A resin composition comprising an acrylic resin and a polycarbonate resin,
The acrylic resin is a polymerized monomer component consisting of 50 to 95% by weight of methyl methacrylate , 5 to 50% by weight of ( meth) acrylic acid ester, and 0.1 to 20% by weight of other monofunctional monomers. Wherein the (meth) acrylic acid ester is selected from the group consisting of cyclohexyl methacrylate, phenyl methacrylate, naphthyl methacrylate, dicyclopentanyl methacrylate and dicyclopentenyl methacrylate.
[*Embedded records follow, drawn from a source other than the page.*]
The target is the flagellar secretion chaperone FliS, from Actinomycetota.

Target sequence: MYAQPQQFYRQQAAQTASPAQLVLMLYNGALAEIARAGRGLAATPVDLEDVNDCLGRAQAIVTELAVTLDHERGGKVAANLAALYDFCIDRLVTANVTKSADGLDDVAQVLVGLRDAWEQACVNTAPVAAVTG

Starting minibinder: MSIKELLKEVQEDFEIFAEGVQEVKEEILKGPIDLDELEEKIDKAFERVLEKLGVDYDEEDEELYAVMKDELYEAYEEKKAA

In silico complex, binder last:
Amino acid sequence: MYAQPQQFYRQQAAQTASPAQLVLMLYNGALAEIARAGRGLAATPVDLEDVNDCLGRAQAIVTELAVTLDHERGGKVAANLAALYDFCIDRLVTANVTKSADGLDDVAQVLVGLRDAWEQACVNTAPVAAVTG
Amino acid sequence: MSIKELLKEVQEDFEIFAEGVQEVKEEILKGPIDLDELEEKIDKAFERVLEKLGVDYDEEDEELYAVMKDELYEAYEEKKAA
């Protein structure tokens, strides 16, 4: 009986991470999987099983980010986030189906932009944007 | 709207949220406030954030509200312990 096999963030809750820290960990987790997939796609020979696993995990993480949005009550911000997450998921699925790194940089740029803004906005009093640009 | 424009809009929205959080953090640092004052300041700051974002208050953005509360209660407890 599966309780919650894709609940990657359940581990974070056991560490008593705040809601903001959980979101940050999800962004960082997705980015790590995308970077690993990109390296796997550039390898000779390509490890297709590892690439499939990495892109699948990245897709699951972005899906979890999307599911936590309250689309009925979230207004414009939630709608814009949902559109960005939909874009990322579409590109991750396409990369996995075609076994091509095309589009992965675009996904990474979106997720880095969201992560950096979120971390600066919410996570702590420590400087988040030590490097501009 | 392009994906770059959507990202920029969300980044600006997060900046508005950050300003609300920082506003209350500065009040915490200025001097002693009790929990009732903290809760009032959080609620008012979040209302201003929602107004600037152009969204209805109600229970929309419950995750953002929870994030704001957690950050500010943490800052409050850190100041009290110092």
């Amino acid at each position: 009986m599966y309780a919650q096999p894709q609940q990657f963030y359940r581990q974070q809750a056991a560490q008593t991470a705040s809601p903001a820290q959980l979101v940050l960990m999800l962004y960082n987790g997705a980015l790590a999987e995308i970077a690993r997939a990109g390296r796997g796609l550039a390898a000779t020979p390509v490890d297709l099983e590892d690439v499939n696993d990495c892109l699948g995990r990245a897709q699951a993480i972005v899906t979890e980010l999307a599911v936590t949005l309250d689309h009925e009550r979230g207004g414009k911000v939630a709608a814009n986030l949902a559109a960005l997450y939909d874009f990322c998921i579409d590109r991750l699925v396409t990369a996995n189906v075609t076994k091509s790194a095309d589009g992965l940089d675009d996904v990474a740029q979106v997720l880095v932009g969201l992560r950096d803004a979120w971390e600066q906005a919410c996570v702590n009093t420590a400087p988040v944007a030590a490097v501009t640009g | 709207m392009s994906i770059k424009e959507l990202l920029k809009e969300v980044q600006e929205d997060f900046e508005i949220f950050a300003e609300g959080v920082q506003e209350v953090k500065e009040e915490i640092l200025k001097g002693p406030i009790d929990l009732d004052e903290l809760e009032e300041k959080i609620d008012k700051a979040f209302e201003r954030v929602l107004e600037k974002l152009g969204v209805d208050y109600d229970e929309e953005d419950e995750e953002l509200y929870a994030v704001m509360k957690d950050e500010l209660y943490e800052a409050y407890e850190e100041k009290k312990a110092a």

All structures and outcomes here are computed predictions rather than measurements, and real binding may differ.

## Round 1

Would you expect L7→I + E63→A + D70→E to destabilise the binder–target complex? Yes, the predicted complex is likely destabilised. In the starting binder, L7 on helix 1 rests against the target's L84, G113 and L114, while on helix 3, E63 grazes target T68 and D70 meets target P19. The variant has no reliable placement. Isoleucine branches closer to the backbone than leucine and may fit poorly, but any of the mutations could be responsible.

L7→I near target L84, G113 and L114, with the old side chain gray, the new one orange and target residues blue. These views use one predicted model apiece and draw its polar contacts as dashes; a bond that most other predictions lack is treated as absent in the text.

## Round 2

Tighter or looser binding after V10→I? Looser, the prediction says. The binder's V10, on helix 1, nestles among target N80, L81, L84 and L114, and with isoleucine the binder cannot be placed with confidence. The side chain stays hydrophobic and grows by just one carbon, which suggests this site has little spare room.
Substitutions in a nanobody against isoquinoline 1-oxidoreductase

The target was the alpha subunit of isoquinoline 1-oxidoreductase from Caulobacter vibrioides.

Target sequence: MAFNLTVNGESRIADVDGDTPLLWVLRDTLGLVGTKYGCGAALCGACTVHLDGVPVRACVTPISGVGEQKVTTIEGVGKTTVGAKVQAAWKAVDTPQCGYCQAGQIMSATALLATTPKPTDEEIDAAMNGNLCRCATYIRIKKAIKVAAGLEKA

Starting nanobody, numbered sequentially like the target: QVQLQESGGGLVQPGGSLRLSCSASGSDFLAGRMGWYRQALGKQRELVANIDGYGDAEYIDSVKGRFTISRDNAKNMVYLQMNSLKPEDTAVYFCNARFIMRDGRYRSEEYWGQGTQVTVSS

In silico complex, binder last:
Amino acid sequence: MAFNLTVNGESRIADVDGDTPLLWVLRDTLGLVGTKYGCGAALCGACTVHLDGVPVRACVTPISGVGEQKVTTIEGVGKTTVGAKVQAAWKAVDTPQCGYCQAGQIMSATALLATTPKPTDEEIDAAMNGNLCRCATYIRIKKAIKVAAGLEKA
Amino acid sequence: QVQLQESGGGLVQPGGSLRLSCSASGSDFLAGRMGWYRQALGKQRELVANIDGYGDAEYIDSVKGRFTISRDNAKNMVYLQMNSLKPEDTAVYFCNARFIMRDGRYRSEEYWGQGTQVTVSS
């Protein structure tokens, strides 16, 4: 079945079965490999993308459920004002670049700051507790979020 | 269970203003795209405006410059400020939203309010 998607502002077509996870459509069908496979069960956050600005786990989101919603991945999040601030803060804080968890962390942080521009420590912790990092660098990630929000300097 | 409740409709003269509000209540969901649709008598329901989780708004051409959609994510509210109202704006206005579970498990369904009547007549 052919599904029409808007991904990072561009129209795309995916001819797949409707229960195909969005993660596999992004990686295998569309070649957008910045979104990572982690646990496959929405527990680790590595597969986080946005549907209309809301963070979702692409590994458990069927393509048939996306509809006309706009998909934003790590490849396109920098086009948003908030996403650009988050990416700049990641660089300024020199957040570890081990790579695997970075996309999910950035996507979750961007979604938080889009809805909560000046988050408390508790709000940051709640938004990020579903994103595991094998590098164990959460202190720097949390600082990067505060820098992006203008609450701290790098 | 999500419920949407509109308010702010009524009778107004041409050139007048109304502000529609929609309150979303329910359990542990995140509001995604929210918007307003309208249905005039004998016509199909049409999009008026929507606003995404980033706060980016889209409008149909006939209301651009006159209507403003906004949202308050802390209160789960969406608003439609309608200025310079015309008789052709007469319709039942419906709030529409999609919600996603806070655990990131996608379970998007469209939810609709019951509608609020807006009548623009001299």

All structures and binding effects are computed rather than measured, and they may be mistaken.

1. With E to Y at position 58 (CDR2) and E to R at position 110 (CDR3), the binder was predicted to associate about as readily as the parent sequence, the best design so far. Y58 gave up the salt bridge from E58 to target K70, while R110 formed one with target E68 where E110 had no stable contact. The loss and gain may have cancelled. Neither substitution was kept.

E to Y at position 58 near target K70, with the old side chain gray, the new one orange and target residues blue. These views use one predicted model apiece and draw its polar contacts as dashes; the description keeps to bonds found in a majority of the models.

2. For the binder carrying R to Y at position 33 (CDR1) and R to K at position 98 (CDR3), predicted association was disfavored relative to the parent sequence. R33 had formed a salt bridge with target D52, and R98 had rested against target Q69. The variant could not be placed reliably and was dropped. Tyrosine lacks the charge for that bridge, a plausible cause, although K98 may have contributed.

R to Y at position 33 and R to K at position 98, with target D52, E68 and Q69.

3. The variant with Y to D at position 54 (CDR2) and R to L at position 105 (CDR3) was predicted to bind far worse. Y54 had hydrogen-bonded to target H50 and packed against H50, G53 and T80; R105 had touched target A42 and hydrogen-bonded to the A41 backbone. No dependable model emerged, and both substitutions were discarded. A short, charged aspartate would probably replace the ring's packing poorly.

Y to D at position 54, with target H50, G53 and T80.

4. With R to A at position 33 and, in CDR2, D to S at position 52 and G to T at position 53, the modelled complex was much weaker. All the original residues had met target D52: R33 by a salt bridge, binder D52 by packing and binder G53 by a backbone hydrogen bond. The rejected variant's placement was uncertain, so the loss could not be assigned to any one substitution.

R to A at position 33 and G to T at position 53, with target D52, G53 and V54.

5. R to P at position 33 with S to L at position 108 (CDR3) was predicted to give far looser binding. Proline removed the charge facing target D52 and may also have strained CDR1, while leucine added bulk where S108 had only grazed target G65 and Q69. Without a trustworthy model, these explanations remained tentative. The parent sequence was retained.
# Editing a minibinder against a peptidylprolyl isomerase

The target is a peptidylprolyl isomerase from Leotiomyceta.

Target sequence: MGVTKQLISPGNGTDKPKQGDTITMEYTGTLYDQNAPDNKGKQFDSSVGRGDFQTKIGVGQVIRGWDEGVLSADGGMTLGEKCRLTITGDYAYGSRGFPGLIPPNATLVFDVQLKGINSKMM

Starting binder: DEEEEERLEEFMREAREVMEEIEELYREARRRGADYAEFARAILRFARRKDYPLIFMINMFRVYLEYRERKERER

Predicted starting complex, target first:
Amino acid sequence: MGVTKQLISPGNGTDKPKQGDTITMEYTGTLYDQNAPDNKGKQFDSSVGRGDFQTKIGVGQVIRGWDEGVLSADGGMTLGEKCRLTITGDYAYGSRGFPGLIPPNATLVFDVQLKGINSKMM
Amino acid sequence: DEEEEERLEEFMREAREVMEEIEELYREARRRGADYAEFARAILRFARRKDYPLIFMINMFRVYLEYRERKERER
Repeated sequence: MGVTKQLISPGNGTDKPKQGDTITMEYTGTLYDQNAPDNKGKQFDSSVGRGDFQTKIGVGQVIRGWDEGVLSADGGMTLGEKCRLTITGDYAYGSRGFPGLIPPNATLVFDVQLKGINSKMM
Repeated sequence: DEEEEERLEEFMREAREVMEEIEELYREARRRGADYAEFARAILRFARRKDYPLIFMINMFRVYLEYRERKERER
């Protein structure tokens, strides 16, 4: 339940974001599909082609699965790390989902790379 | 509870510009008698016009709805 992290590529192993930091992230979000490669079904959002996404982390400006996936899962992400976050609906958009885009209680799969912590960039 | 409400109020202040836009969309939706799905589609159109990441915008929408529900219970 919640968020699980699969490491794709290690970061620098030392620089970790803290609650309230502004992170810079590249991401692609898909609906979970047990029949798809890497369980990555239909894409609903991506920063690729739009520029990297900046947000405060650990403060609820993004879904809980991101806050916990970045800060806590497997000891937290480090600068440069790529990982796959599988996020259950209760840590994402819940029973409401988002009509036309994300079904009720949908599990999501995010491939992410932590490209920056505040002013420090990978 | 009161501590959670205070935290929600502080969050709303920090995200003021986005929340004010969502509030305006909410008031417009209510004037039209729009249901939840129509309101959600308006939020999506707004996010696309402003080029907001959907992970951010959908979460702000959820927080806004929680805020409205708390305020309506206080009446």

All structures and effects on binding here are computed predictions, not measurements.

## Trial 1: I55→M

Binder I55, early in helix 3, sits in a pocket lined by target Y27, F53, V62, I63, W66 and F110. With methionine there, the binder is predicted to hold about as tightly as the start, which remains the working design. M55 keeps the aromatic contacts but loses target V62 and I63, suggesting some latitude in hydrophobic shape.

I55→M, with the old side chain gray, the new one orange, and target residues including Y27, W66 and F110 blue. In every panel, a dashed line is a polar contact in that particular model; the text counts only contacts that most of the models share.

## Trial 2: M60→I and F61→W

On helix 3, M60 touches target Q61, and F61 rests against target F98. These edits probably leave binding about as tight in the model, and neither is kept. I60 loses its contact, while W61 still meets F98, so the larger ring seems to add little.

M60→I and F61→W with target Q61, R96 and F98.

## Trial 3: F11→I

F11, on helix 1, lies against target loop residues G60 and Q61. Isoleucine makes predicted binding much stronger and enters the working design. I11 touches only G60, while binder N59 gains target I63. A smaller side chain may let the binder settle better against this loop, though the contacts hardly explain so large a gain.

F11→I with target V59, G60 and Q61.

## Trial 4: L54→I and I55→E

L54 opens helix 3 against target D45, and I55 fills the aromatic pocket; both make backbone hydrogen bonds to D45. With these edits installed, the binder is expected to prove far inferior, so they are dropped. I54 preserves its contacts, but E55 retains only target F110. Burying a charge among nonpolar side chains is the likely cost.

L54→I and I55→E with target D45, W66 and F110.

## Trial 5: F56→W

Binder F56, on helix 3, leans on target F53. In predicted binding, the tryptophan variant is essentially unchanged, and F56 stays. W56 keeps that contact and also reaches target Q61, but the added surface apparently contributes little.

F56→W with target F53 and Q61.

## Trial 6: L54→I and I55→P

At least one, the total amount of methyl methacrylate, (meth) acrylic acid ester and other monofunctional monomers in the monomer component is 100% by weight,
Polycarbonate-based resin, temperature of 300 ° C., a melt volume flow rate measured under a load 1.2kg is 50~160cm ³ / 10min,
A resin composition in which the acrylic resin content is 50 to 95 parts by weight and the polycarbonate resin content is 5 to 50 parts by weight when the total amount of the acrylic resin and the polycarbonate resin is 100 parts by weight. The monofunctional monomer is methyl acrylate, ethyl acrylate, n-propyl acrylate, isopropyl acrylate, n-butyl acrylate, t-butyl acrylate, sec-butyl acrylate, isobutyl acrylate and acrylic acid. The resin composition according to claim 1, which is at least one selected from the group consisting of 2-ethylhexyl. The resin composition according to claim 1 or 2 , wherein the acrylic resin has a weight average molecular weight of 70,000 to 300,000. A method for producing the resin composition according to any one of claims 1 to 3 ,
A step of melt kneading a resin mixture containing an acrylic resin and a polycarbonate resin at a shear rate of 10 to 300 sec ⁻¹ at a temperature of 180 to 320 ° C .;
The manufacturing method of the resin composition containing this. The molded object obtained by shape | molding the resin composition in any one of Claims 1-3 . The light guide plate obtained by molding the resin composition according to any one of claims 1-3.